The task of finding of a corner of a polygon at the known several of its parameters is rather simple. In case of definition of a corner between a median of a triangle and one of the parties it is convenient to use vector method. To set a triangle, there are enough two vectors of its parties.
Instruction
1. In fig. 1 triangle is completed to the parallelogram corresponding to it. At the same time it is known that in a point of intersection of diagonals of a parallelogram they are halved. Therefore the joint-stock company is median triangle AVS lowered from And on the party of VS. From this it is possible to conclude that it is necessary to find a corner φ between the party the EXPERT of a triangle and a median of the joint-stock company. The same corner, according to fig. 1, is available between a vector and and d vector corresponding to AD parallelogram diagonal. By the rule of a parallelogram the vector of d is equal to the geometrical sum of vectors of an and b, d = to a + to b.

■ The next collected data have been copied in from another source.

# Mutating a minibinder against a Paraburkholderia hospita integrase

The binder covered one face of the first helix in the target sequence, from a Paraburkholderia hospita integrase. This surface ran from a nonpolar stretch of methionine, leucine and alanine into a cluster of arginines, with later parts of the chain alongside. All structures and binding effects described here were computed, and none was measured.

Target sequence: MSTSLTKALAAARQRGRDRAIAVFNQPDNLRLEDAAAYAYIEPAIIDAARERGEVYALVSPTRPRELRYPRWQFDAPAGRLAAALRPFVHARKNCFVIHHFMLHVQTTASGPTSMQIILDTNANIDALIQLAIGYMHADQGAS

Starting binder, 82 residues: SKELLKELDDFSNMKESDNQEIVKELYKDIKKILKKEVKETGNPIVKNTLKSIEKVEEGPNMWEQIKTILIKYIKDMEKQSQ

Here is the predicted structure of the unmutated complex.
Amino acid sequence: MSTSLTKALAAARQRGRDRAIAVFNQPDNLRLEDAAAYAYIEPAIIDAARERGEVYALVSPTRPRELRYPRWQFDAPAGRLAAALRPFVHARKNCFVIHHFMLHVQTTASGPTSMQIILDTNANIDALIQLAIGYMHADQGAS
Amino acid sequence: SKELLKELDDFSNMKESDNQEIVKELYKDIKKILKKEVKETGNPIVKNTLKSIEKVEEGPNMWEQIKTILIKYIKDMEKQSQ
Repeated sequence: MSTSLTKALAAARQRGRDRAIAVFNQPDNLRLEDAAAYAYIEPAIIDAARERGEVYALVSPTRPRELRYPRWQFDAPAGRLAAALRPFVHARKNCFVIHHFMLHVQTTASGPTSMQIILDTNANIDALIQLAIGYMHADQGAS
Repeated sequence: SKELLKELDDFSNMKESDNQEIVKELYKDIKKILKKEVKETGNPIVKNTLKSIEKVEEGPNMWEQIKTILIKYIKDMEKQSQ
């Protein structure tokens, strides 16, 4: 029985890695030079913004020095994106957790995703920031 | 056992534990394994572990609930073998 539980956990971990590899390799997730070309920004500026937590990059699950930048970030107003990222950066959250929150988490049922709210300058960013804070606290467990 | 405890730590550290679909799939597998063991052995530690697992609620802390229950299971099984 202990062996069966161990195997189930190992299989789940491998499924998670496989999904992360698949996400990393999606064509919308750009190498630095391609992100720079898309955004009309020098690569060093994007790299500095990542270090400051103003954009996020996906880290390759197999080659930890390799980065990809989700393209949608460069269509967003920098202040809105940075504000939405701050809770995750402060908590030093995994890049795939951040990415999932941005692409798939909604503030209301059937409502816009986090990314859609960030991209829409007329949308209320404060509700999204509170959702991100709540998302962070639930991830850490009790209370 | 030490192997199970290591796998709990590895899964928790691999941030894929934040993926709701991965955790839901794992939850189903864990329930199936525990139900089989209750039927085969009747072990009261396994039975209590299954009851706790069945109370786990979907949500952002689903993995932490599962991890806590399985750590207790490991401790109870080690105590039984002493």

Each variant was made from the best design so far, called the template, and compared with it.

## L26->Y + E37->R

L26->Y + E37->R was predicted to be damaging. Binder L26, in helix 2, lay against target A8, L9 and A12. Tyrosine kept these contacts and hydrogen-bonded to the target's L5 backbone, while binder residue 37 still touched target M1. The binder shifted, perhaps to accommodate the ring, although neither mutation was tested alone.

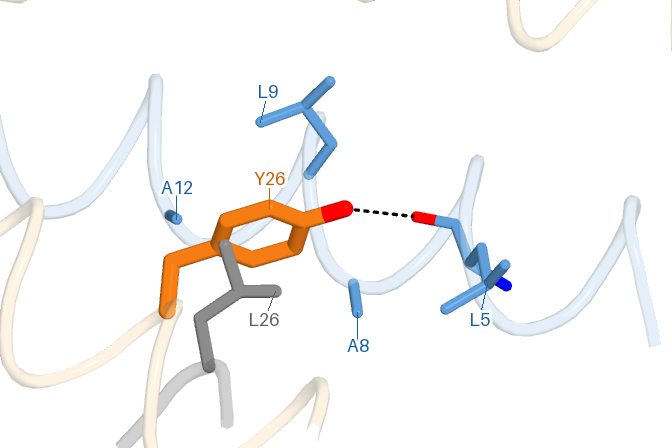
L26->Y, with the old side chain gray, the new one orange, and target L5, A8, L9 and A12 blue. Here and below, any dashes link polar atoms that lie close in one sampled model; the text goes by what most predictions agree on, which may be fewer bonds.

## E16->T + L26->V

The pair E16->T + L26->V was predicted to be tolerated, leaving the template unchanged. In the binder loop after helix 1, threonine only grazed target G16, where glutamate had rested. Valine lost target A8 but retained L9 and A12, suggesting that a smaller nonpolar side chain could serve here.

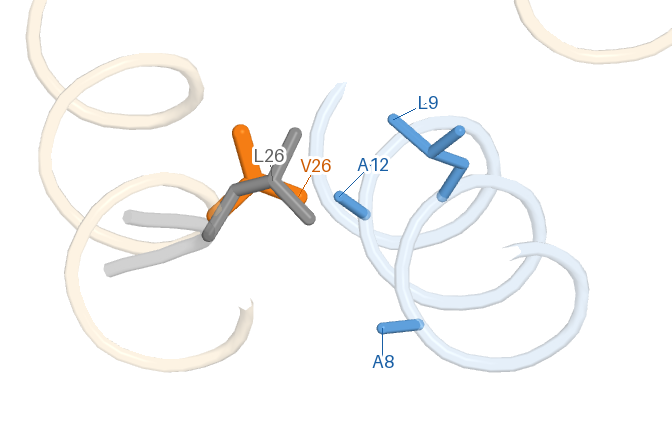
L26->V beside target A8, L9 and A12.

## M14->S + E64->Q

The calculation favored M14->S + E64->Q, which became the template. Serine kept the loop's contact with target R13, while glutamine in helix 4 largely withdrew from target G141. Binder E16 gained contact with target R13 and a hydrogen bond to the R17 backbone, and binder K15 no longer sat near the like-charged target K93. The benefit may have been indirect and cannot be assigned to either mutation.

2. It is necessary to find a way of definition of a corner φ. For this purpose it is necessary to use a scalar product of vectors. It is the most convenient to define a scalar product on the basis of the same vectors of an and d which is determined by a formula (a, d) = |a| |d| cosφ. Here φ – a corner between vectors of an and d. As the scalar product of the vectors set by coordinates is defined by expression: (a (ax, ay), d (dx, dy)) =axdx+aydy, |a| ^2 = ax^2 + ay^2, |d| ^2 = dx^2 + dy^2, that cosφ=(axdx+aydy) / (sqrt (ax^2 + ay^2) sqrt (dx^2 + dy^2)). Besides, the sum of vectors in a coordinate form is defined by expression: d (dx, dy) = a (ax, ay) + b (bx, by) = {ax+bx, ay+by }, that is dx = ax+bx, dy=ay+by.
3. Example. The triangle of AVS is set by vectors of a (1.1) and b(2, 5) according to fig. 1. To find a corner φ between its median the joint-stock company and the party of a triangle the EXPERT. Decision. As it was already shown above, for this purpose it is enough to find a corner between vectors and and d. This corner is set by its cosine and sqrt (dx^2 + dy^2)).1 is calculated according to the following identity of cosφ=(axdx+aydy) / (sqrt (ax^2 + ay^2). d (dx, dy) = {1+2, 1+5} = d(3, 6).2. cosφ=(3+6) / (sqrt(1+1)sqrt(9+36))=9 / (3sqrt (10)) =3/sqrt (10). φ=arcos (3/sqrt (10)).